Six Feet of Foreplay. 6 Hard Brothers and a Dog.
The pair decided on the name in reference to Portmans physical appearance in the film V for Vendetta.
Most hilarious band names. Theres really just no defending these. These band names dont even have the excuse of laziness to fall back on. Sadly the people involved probably thought about it a great deal.
They just werent very good at thinking. The 6 Most Mind-Blowing Modern Ghost Towns 15. Having a unique name not only sets you apart but can make you more memorable.
These funniest band names of all-time take things to the next level with these hilarious and unique names. 50 Naked Midgets A Band Named Bob Actual Size Aids Wolf Alien Ant Farm All You Can Eat Anal Cunt Anus the Menace Army of Prawns As I Lay Dying Bad Tequila. Band That Shot Liberty Valence.
Why its ridiculous. Putting aside 80s metal bands fascination with animals for a minute White Tiger Whitesnake Great White Jackyl Ratt unless youre a Mozart-level talent theres simply. List of the worst band names ever chosen.
With the ridiculous multitude of options for consumers not just among the diverse crop of musical acts but all the different ways of discovering new music picking the right band name is more important than ever. There are lots of requirements. The best band names have to be memorable enough for people to hear once or twice and remember.
It has to be easily searchable in Google and social networks so new fans can find you. The band name. Shitty Shitty Band Band.
Shot Down In Ecuador Jr. Shower of Smegma. The Shower Scene from Psycho.
Sick Little Monkey. Simon Go Fuck Yourself. Simulated Orgasms Simulerte Orgasmer Sinus Envy.
Six Feet of Foreplay. 6 Hard Brothers and a Dog. Cripple Bastards Cripple Bastards first formed back in 1988.
This Italian band was originally formed in Asti Italy by Giulio The Bastard drums and Alberto guitars vocals who at the time were 14yr old school boys initially adopting the ever so tender name Grimcorpses. Me Yr Daughter Sophisticated Side Ponytail Beard Lust Hush Hush. The bands name came about when Shaun Libman and Luke Smith were still in school.

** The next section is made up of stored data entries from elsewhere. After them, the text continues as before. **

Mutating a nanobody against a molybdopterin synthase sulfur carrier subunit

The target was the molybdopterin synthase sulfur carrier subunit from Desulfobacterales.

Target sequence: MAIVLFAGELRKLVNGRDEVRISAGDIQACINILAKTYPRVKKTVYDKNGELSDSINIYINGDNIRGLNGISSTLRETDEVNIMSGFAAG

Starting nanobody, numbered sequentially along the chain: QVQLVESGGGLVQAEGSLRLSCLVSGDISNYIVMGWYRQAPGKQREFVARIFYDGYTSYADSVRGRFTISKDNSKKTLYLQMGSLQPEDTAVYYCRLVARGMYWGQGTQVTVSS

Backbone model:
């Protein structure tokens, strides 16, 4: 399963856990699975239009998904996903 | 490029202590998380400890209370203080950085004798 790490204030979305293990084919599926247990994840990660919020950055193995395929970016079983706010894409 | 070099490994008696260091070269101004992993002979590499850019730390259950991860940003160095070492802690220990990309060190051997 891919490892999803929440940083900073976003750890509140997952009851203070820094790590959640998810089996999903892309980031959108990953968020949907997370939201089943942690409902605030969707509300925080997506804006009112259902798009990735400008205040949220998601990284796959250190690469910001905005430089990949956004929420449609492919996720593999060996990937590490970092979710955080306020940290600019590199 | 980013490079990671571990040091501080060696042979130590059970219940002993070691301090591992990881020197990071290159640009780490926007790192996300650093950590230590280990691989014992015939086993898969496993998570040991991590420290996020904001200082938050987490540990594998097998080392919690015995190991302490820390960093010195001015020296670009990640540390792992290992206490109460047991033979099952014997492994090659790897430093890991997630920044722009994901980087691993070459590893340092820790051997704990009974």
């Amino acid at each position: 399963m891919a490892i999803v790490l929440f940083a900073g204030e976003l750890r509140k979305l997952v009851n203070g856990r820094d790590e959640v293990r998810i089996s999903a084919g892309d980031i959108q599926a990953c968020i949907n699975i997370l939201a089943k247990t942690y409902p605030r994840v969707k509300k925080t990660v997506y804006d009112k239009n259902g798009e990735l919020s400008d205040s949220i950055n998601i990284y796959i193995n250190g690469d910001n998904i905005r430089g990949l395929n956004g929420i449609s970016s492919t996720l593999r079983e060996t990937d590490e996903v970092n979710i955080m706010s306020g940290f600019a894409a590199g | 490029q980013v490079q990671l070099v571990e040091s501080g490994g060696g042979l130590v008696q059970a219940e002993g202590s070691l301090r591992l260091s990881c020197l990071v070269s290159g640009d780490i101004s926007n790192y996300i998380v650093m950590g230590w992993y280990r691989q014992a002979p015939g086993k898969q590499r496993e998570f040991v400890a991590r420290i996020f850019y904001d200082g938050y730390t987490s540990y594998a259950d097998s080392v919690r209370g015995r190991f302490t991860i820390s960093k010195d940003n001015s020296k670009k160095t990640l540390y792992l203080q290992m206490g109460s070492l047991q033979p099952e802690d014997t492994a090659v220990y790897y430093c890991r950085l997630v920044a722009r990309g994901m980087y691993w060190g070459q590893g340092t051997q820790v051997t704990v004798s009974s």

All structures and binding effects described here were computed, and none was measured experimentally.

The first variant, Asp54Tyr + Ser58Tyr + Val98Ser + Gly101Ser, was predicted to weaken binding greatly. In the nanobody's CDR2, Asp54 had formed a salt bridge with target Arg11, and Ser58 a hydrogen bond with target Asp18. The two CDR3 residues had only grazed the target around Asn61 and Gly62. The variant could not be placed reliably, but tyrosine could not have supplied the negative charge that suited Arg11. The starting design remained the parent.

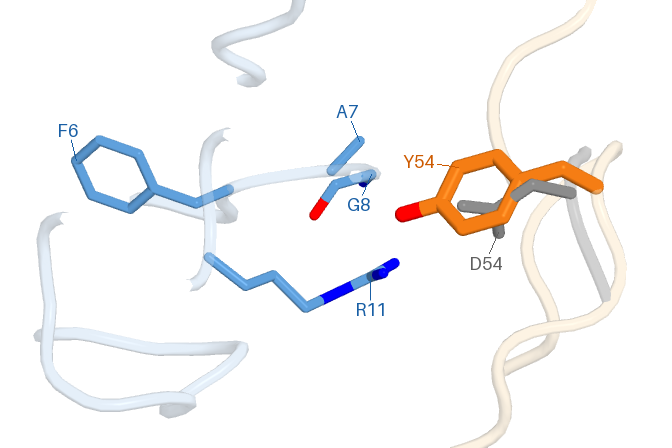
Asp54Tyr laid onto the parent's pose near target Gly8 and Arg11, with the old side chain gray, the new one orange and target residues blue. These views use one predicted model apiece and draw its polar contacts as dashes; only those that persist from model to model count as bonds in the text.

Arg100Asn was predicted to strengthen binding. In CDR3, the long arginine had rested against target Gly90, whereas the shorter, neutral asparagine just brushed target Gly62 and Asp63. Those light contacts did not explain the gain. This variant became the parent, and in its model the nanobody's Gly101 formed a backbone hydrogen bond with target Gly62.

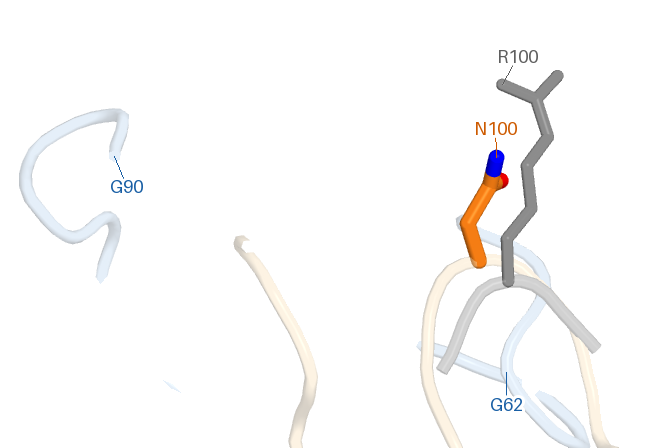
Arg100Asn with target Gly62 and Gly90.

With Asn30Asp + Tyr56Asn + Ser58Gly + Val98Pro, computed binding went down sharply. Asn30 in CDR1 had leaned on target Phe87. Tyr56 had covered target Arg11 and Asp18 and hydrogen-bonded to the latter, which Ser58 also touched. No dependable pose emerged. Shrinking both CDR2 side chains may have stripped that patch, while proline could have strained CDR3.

The pair decided on the name in reference to Portmans physical appearance in the film V for Vendetta. The most bonkers best worst most offensive outrageous band namesever. Honorary mention to fictional scottish 80s metal band love fist.

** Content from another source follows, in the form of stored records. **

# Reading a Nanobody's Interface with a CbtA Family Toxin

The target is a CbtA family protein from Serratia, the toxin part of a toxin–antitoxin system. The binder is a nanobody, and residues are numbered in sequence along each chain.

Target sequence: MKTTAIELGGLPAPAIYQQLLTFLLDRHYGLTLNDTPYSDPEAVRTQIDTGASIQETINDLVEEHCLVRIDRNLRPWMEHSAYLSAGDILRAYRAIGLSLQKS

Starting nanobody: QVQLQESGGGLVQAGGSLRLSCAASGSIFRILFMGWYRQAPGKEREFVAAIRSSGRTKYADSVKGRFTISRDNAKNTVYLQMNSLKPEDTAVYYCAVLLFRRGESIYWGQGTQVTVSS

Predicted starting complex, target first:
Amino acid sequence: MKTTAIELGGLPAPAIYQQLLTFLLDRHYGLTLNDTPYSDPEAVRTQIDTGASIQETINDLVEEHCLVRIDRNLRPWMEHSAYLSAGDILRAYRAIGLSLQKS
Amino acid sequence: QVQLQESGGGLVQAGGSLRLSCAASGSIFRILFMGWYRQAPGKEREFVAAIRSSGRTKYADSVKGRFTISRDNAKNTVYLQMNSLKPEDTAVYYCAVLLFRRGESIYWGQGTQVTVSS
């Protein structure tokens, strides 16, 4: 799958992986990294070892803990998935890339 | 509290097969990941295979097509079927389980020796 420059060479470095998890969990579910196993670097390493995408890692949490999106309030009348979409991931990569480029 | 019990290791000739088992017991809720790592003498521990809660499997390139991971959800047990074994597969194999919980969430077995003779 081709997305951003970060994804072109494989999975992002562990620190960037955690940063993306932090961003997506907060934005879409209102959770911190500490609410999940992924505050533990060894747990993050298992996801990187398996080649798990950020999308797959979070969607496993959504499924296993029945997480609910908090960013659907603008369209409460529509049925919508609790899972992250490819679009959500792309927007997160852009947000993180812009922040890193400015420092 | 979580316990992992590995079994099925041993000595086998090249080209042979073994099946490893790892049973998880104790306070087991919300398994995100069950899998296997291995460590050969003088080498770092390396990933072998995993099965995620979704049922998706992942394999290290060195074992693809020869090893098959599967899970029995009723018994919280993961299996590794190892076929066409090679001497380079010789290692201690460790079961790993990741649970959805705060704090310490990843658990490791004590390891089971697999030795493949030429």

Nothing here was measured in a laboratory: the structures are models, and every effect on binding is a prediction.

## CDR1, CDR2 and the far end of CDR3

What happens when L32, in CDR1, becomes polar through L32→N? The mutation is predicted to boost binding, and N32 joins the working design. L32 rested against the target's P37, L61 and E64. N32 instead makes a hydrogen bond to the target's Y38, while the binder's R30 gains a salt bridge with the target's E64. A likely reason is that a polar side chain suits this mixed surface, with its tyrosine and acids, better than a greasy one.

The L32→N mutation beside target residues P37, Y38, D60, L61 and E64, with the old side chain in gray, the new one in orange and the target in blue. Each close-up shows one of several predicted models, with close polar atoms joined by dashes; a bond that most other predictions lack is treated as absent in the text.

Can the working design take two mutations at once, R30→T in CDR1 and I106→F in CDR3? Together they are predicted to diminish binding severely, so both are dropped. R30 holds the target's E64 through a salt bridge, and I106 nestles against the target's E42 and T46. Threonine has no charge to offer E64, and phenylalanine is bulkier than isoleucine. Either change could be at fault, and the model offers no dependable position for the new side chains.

Just for good measure cast this sex fiend as an extraterrestrial and youve got one of the most adventurous band names ever. Cattle Decapitation San Diegos beloved troop of pet-friendly deathgrinders chose this name for its shock value as a protest against the abuse and consumption of. Heres 21 some hilarious some horrendously cringey 1.
Theres been a real surge in bands these last few years turning to puns for band names. Some are wittily. If you were an early-to-mid 2000s folk slash indie band with an 82 rating from Pitchfork and an appearance on the Garden State soundtrack this would be such a great name for your flagship single.
Triple j Unearthed Embedded Player. I Am The World Trade Center This name was even better pre-911 7. Dogs Die in Hot Cars A band name and a public service announcement 8.
Dead Can Dance 9. Thank goodness Freddie Mercury soon joined the band after the name change kicking off one of the greatest rock bands of all time. While Blue Öyster Cult may not be the worlds greatest band name its still a damn sight better than Soft White Underbelly the moniker that founding BÖC members Buck Dharma Albert Bouchard and Allen Lanier performed and recorded under during the late Sixties.
It took the exit of original lead singer Les Braunstein who was replaced by Eric Bloom and a particularly scathing review of one of their shows at the Fillmore East to convince band. I Cant Stop Laughing. I have to say Donald Duck has not aged gracefully.
Mmmm she looks delicious. I can only imagine how every conversation starts. It could not have been an.
When Guy Berryman joined the group the band changed their name from Pectoralz to Starfish. In 1988 they became Coldplay which was a name suggested by a fellow student who simply upcycled his old band name for Chris Martin and the gang.